EXERCISE GOAL:
Reprint the lines below as they are, minus the pictures.

INPUT DATA:
□ □ □ □
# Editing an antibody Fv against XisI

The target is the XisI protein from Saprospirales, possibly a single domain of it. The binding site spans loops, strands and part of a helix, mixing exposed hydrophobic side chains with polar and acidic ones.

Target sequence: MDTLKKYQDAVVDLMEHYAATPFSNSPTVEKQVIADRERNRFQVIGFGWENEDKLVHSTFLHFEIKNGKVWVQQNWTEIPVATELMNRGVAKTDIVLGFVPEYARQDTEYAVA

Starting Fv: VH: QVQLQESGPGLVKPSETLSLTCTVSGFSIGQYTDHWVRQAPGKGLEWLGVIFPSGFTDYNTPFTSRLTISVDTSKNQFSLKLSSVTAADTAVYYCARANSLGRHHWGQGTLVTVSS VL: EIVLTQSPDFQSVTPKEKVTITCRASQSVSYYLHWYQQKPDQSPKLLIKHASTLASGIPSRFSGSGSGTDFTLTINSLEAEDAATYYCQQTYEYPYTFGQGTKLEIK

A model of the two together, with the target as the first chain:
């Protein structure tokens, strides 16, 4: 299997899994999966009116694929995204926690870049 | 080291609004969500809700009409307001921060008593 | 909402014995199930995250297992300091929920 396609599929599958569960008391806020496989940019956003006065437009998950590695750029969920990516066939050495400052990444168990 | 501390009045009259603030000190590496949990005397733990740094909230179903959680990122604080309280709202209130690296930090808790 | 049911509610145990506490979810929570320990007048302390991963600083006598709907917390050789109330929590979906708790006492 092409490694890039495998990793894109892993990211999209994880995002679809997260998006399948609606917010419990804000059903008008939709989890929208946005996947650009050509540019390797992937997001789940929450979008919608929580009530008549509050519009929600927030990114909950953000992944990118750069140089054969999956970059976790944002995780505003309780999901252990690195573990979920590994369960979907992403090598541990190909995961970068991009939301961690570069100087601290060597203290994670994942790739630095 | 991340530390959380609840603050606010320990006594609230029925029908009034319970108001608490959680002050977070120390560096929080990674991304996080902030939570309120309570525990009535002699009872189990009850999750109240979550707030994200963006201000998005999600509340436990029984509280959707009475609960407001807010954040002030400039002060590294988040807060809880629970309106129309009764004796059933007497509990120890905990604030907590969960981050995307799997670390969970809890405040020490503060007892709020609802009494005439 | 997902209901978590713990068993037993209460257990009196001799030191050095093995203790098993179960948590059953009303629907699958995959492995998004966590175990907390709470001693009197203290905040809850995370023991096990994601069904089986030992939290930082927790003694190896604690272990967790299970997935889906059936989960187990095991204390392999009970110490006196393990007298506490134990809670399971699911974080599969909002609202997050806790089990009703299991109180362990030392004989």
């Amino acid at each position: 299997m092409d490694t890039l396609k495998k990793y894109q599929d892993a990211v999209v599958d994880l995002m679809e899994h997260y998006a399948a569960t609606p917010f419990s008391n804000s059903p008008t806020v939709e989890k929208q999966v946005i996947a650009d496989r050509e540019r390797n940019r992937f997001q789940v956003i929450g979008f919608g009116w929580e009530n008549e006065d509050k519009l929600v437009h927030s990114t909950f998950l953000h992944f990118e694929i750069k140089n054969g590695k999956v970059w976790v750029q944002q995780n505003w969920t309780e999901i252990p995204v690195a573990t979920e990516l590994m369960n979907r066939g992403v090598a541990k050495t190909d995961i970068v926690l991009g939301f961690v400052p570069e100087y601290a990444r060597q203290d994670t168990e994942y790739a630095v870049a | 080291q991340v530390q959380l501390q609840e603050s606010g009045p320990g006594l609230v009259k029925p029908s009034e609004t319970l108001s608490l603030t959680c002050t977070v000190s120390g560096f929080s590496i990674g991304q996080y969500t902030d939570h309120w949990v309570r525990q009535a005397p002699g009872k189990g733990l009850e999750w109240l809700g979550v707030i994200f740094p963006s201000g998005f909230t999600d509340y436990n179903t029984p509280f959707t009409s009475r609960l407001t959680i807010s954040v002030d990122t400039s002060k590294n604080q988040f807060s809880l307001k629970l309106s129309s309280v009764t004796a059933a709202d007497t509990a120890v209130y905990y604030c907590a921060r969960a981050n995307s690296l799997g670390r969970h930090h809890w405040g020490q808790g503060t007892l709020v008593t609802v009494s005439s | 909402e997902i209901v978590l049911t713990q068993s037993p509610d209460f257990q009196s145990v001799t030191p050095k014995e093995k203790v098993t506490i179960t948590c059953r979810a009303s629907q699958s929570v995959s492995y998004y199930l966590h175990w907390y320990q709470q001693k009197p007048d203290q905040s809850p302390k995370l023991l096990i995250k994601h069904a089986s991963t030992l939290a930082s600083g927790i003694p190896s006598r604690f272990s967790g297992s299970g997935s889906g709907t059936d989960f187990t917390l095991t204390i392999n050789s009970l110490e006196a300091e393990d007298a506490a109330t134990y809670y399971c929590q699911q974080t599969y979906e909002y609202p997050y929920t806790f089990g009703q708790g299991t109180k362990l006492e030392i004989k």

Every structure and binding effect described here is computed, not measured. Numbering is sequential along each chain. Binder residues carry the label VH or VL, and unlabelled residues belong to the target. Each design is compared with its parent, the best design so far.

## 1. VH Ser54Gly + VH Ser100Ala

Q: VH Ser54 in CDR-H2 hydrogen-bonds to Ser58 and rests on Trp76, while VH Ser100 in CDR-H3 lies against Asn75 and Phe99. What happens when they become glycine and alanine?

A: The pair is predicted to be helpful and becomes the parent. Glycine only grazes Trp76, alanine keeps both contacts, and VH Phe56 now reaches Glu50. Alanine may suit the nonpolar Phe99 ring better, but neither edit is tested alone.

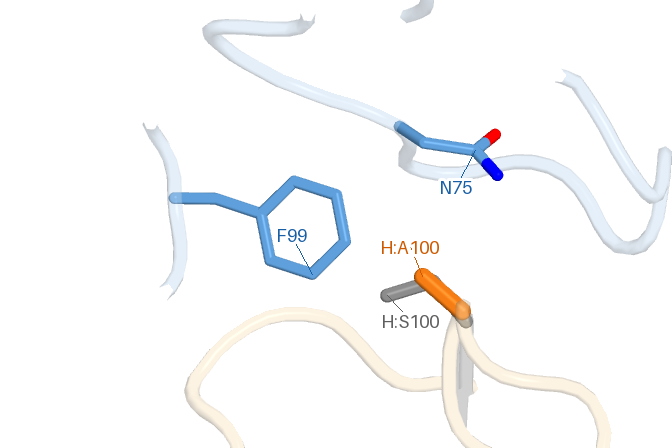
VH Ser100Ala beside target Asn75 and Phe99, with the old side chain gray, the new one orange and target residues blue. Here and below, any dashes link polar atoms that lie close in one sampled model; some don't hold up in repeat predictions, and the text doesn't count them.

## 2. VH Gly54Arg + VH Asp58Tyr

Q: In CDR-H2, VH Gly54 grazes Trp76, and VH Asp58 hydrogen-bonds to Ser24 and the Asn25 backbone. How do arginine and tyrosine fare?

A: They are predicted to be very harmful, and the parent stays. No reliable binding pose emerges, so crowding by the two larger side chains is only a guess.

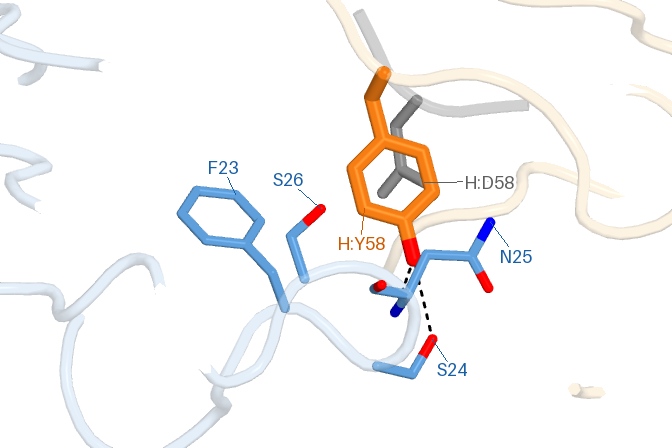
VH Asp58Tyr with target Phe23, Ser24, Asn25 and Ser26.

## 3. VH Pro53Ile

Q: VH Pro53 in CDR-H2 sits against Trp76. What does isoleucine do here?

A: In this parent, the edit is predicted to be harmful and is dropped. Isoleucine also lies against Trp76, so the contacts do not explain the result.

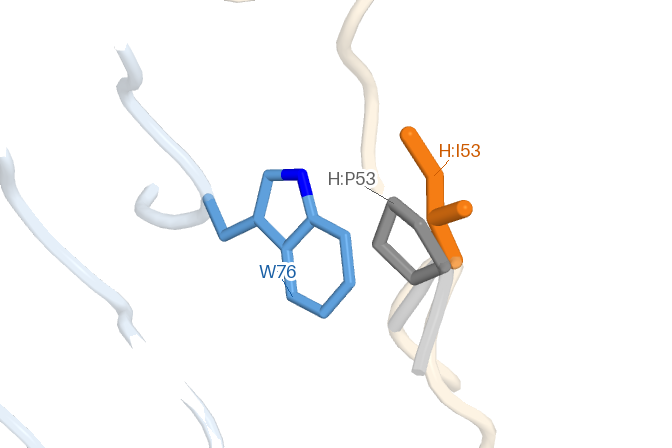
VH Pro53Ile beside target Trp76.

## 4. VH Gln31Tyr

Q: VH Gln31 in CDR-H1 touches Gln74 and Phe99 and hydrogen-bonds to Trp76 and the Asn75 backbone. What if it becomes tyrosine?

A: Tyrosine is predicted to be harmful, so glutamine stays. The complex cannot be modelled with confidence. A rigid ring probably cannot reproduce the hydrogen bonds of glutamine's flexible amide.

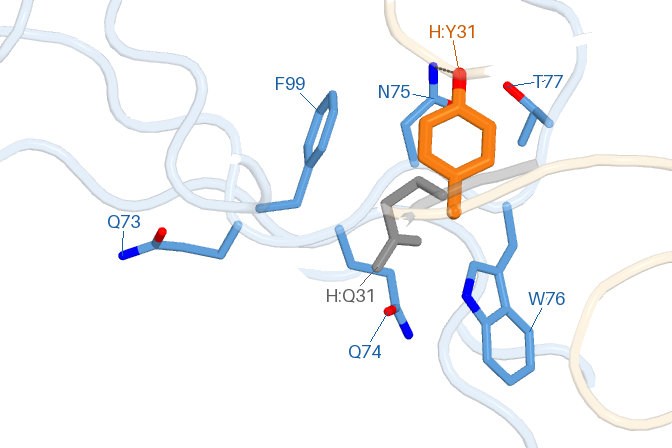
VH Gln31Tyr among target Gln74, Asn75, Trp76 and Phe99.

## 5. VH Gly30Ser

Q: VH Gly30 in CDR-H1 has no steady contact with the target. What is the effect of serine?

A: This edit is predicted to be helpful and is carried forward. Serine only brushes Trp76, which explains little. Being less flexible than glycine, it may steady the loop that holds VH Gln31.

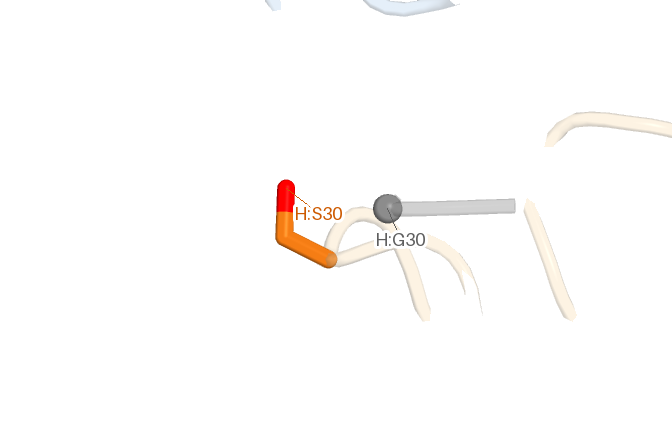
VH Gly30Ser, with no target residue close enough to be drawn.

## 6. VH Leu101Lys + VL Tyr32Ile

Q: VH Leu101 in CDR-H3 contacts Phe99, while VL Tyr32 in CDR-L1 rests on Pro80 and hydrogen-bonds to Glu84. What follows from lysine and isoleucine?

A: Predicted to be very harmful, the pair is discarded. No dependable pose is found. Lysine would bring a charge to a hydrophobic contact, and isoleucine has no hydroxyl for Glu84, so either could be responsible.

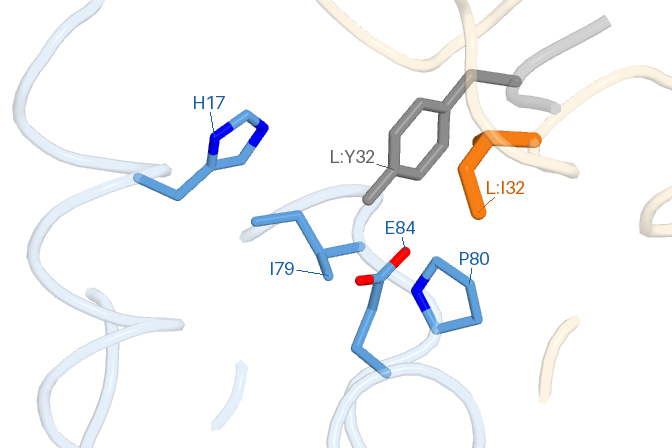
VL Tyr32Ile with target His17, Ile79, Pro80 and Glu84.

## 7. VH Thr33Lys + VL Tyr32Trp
□ □ □ □
EXERCISE OUTPUT:
# Editing an antibody Fv against XisI

The target is the XisI protein from Saprospirales, possibly a single domain of it. The binding site spans loops, strands and part of a helix, mixing exposed hydrophobic side chains with polar and acidic ones.

Target sequence: MDTLKKYQDAVVDLMEHYAATPFSNSPTVEKQVIADRERNRFQVIGFGWENEDKLVHSTFLHFEIKNGKVWVQQNWTEIPVATELMNRGVAKTDIVLGFVPEYARQDTEYAVA

Starting Fv: VH: QVQLQESGPGLVKPSETLSLTCTVSGFSIGQYTDHWVRQAPGKGLEWLGVIFPSGFTDYNTPFTSRLTISVDTSKNQFSLKLSSVTAADTAVYYCARANSLGRHHWGQGTLVTVSS VL: EIVLTQSPDFQSVTPKEKVTITCRASQSVSYYLHWYQQKPDQSPKLLIKHASTLASGIPSRFSGSGSGTDFTLTINSLEAEDAATYYCQQTYEYPYTFGQGTKLEIK

A model of the two together, with the target as the first chain:
């Protein structure tokens, strides 16, 4: 299997899994999966009116694929995204926690870049 | 080291609004969500809700009409307001921060008593 | 909402014995199930995250297992300091929920 396609599929599958569960008391806020496989940019956003006065437009998950590695750029969920990516066939050495400052990444168990 | 501390009045009259603030000190590496949990005397733990740094909230179903959680990122604080309280709202209130690296930090808790 | 049911509610145990506490979810929570320990007048302390991963600083006598709907917390050789109330929590979906708790006492 092409490694890039495998990793894109892993990211999209994880995002679809997260998006399948609606917010419990804000059903008008939709989890929208946005996947650009050509540019390797992937997001789940929450979008919608929580009530008549509050519009929600927030990114909950953000992944990118750069140089054969999956970059976790944002995780505003309780999901252990690195573990979920590994369960979907992403090598541990190909995961970068991009939301961690570069100087601290060597203290994670994942790739630095 | 991340530390959380609840603050606010320990006594609230029925029908009034319970108001608490959680002050977070120390560096929080990674991304996080902030939570309120309570525990009535002699009872189990009850999750109240979550707030994200963006201000998005999600509340436990029984509280959707009475609960407001807010954040002030400039002060590294988040807060809880629970309106129309009764004796059933007497509990120890905990604030907590969960981050995307799997670390969970809890405040020490503060007892709020609802009494005439 | 997902209901978590713990068993037993209460257990009196001799030191050095093995203790098993179960948590059953009303629907699958995959492995998004966590175990907390709470001693009197203290905040809850995370023991096990994601069904089986030992939290930082927790003694190896604690272990967790299970997935889906059936989960187990095991204390392999009970110490006196393990007298506490134990809670399971699911974080599969909002609202997050806790089990009703299991109180362990030392004989």
């Amino acid at each position: 299997m092409d490694t890039l396609k495998k990793y894109q599929d892993a990211v999209v599958d994880l995002m679809e899994h997260y998006a399948a569960t609606p917010f419990s008391n804000s059903p008008t806020v939709e989890k929208q999966v946005i996947a650009d496989r050509e540019r390797n940019r992937f997001q789940v956003i929450g979008f919608g009116w929580e009530n008549e006065d509050k519009l929600v437009h927030s990114t909950f998950l953000h992944f990118e694929i750069k140089n054969g590695k999956v970059w976790v750029q944002q995780n505003w969920t309780e999901i252990p995204v690195a573990t979920e990516l590994m369960n979907r066939g992403v090598a541990k050495t190909d995961i970068v926690l991009g939301f961690v400052p570069e100087y601290a990444r060597q203290d994670t168990e994942y790739a630095v870049a | 080291q991340v530390q959380l501390q609840e603050s606010g009045p320990g006594l609230v009259k029925p029908s009034e609004t319970l108001s608490l603030t959680c002050t977070v000190s120390g560096f929080s590496i990674g991304q996080y969500t902030d939570h309120w949990v309570r525990q009535a005397p002699g009872k189990g733990l009850e999750w109240l809700g979550v707030i994200f740094p963006s201000g998005f909230t999600d509340y436990n179903t029984p509280f959707t009409s009475r609960l407001t959680i807010s954040v002030d990122t400039s002060k590294n604080q988040f807060s809880l307001k629970l309106s129309s309280v009764t004796a059933a709202d007497t509990a120890v209130y905990y604030c907590a921060r969960a981050n995307s690296l799997g670390r969970h930090h809890w405040g020490q808790g503060t007892l709020v008593t609802v009494s005439s | 909402e997902i209901v978590l049911t713990q068993s037993p509610d209460f257990q009196s145990v001799t030191p050095k014995e093995k203790v098993t506490i179960t948590c059953r979810a009303s629907q699958s929570v995959s492995y998004y199930l966590h175990w907390y320990q709470q001693k009197p007048d203290q905040s809850p302390k995370l023991l096990i995250k994601h069904a089986s991963t030992l939290a930082s600083g927790i003694p190896s006598r604690f272990s967790g297992s299970g997935s889906g709907t059936d989960f187990t917390l095991t204390i392999n050789s009970l110490e006196a300091e393990d007298a506490a109330t134990y809670y399971c929590q699911q974080t599969y979906e909002y609202p997050y929920t806790f089990g009703q708790g299991t109180k362990l006492e030392i004989k």

Every structure and binding effect described here is computed, not measured. Numbering is sequential along each chain. Binder residues carry the label VH or VL, and unlabelled residues belong to the target. Each design is compared with its parent, the best design so far.

## 1. VH Ser54Gly + VH Ser100Ala

Q: VH Ser54 in CDR-H2 hydrogen-bonds to Ser58 and rests on Trp76, while VH Ser100 in CDR-H3 lies against Asn75 and Phe99. What happens when they become glycine and alanine?

A: The pair is predicted to be helpful and becomes the parent. Glycine only grazes Trp76, alanine keeps both contacts, and VH Phe56 now reaches Glu50. Alanine may suit the nonpolar Phe99 ring better, but neither edit is tested alone.

VH Ser100Ala beside target Asn75 and Phe99, with the old side chain gray, the new one orange and target residues blue. Here and below, any dashes link polar atoms that lie close in one sampled model; some don't hold up in repeat predictions, and the text doesn't count them.

## 2. VH Gly54Arg + VH Asp58Tyr

Q: In CDR-H2, VH Gly54 grazes Trp76, and VH Asp58 hydrogen-bonds to Ser24 and the Asn25 backbone. How do arginine and tyrosine fare?

A: They are predicted to be very harmful, and the parent stays. No reliable binding pose emerges, so crowding by the two larger side chains is only a guess.

VH Asp58Tyr with target Phe23, Ser24, Asn25 and Ser26.

## 3. VH Pro53Ile

Q: VH Pro53 in CDR-H2 sits against Trp76. What does isoleucine do here?

A: In this parent, the edit is predicted to be harmful and is dropped. Isoleucine also lies against Trp76, so the contacts do not explain the result.

VH Pro53Ile beside target Trp76.

## 4. VH Gln31Tyr

Q: VH Gln31 in CDR-H1 touches Gln74 and Phe99 and hydrogen-bonds to Trp76 and the Asn75 backbone. What if it becomes tyrosine?

A: Tyrosine is predicted to be harmful, so glutamine stays. The complex cannot be modelled with confidence. A rigid ring probably cannot reproduce the hydrogen bonds of glutamine's flexible amide.

VH Gln31Tyr among target Gln74, Asn75, Trp76 and Phe99.

## 5. VH Gly30Ser

Q: VH Gly30 in CDR-H1 has no steady contact with the target. What is the effect of serine?

A: This edit is predicted to be helpful and is carried forward. Serine only brushes Trp76, which explains little. Being less flexible than glycine, it may steady the loop that holds VH Gln31.

VH Gly30Ser, with no target residue close enough to be drawn.

## 6. VH Leu101Lys + VL Tyr32Ile

Q: VH Leu101 in CDR-H3 contacts Phe99, while VL Tyr32 in CDR-L1 rests on Pro80 and hydrogen-bonds to Glu84. What follows from lysine and isoleucine?

A: Predicted to be very harmful, the pair is discarded. No dependable pose is found. Lysine would bring a charge to a hydrophobic contact, and isoleucine has no hydroxyl for Glu84, so either could be responsible.

VL Tyr32Ile with target His17, Ile79, Pro80 and Glu84.

## 7. VH Thr33Lys + VL Tyr32Trp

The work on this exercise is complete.